劉怡斜着眼瞥了她一眼:“我這不是等你呢麽,高興,喝點小酒慶祝一下咯!”
陸心坐下不理她,火鍋店裏的氣息一下子讓她在外頭吹了冷風的臉蛋溫暖的紅潤起來,陸心一面在劉怡對面坐定下來,一面撈了一只空碗,把裏面的生菜都撈出來擺在一遍,下了一些肥羊暖鍋,輕輕一涮撈出來,鮮嫩美味的肥羊很快盛了小半碗擺在劉怡面前:“吃點墊墊肚子,空腹喝酒多傷胃。”
劉怡看着面前的蘸了醬的肉,很有食欲地吸了吸鼻子,然後毫不客氣地拿了雙筷子,夾起往嘴裏喂:“陸心,你別說,這麽多年,就你給我弄的火鍋特好吃。”
陸心無語凝噎地沖着她笑了一下,給自己夾了兩塊,又下了一些別的進去:“那你得誇人或火鍋店啊,我可沒任何功勞。”
劉怡抽空停了嘴,“啧”了一聲,埋怨她:“你這人怎麽這麽不解風情呢。我這叫抒情,抒情懂嗎!還是寫小說的呢。”
陸心挑眉看她,糾正道:“不好意思,事實上,我是一名記者。”
劉怡“切”了一聲:“你就說你那工資低的要死每天勞累過度還升不了職的破記者有什麽好當。”
她端着小酒杯像模像樣地老道地呷了一口,然後整張臉都被辣得皺了起來:“現在最高危的職業,醫生,警察,記者,律師啊。你可真行哎,光榮入榜,”她擡手戳了戳陸心的胳膊,“哎我真是不明白了,你文寫的挺好的,稍加營銷這麽些年早成神了,到時候收入又高社會身份地位也高啊。這麽好天賦,就當個賺外快寫,冤大頭啊你。主編這次可又叫我游說你了啊,你真不考慮考慮?”

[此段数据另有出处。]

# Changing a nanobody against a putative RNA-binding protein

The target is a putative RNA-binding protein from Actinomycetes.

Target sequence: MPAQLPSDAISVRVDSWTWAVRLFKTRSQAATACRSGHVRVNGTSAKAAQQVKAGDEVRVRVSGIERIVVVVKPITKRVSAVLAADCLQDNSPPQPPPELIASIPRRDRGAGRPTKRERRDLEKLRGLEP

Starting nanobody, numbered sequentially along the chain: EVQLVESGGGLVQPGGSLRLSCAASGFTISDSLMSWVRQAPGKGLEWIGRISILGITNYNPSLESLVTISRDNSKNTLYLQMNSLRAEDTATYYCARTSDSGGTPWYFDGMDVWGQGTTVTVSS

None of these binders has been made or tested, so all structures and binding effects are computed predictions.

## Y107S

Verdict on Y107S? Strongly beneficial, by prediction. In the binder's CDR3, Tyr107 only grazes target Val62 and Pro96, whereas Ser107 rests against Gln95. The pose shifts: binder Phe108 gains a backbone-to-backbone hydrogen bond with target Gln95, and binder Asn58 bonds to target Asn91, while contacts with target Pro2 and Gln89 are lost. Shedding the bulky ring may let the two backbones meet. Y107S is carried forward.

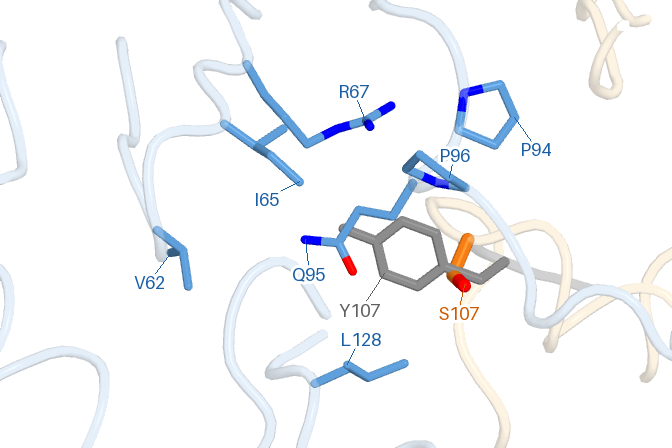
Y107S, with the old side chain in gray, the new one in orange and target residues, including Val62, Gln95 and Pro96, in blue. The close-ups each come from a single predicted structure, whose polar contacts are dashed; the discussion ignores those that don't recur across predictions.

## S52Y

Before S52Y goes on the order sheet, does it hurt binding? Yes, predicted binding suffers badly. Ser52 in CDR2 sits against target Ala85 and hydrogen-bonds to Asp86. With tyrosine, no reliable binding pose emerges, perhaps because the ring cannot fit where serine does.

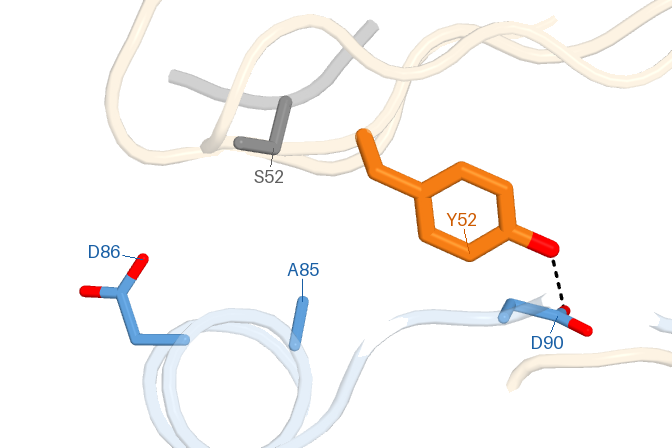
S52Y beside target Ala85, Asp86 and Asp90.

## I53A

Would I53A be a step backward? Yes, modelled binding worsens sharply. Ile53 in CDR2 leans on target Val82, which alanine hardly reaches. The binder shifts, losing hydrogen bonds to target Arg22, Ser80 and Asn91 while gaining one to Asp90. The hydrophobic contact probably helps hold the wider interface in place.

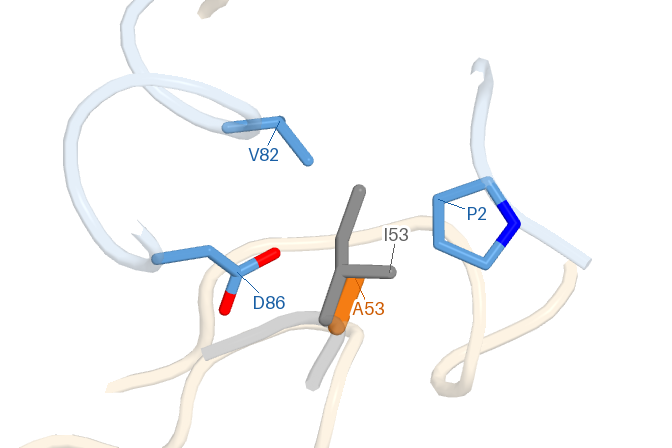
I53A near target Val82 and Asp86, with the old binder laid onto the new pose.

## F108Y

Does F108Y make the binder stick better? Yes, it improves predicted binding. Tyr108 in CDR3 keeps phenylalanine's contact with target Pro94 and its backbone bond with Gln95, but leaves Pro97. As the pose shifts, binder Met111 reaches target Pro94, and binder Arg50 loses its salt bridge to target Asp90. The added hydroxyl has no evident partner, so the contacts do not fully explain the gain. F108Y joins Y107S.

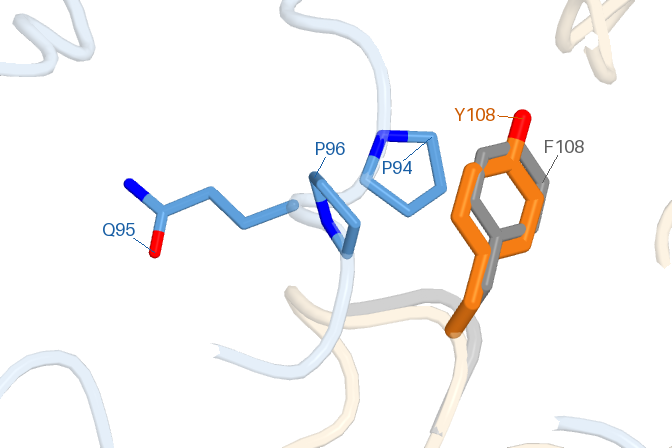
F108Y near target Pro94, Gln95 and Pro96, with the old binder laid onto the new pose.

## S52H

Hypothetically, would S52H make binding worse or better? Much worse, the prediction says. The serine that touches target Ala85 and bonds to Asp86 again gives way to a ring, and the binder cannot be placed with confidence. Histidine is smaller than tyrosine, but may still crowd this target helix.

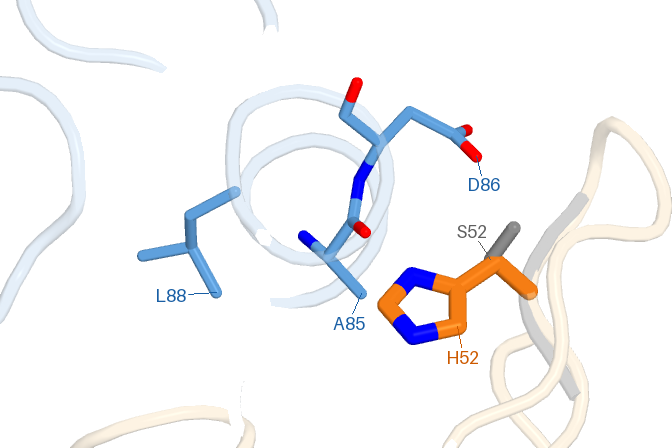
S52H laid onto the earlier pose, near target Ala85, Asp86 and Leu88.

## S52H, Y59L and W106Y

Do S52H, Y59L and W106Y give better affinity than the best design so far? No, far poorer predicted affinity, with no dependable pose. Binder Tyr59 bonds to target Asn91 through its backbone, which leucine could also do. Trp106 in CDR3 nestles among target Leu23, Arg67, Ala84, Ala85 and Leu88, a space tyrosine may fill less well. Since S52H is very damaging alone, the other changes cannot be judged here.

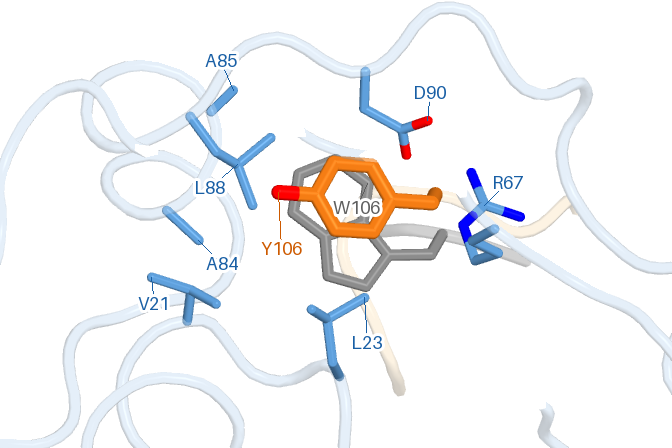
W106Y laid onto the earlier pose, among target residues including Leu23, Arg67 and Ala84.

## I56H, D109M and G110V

陸心聽着她一下子話匣子打開了般的話,就笑了,擡手也給自己倒了小半杯烈酒,剛抿了一口就辣的嗆得咳出了眼淚。
劉怡用看白癡的眼神看着她,把白開水給她推了過去。
好半天陸心才緩過神來,她嗓子都痛了,接着話茬回她:“成神?我還成精呢。寫東西這事完全是被逼的,我也是缺錢才寫點騙騙別人的眼淚,順便騙點錢啊。這騙人的事哪能當成事業做啊。”
那頭以這為生的劉怡聽着她的論斷就不樂意了:“我說,你這叫職業歧視啊……誰說寫東西就是騙錢了?小說本來就是虛構的,有人買賬,你給了他們精神慰藉和食糧,他們付給你勞務費用,這是天經地義的事。”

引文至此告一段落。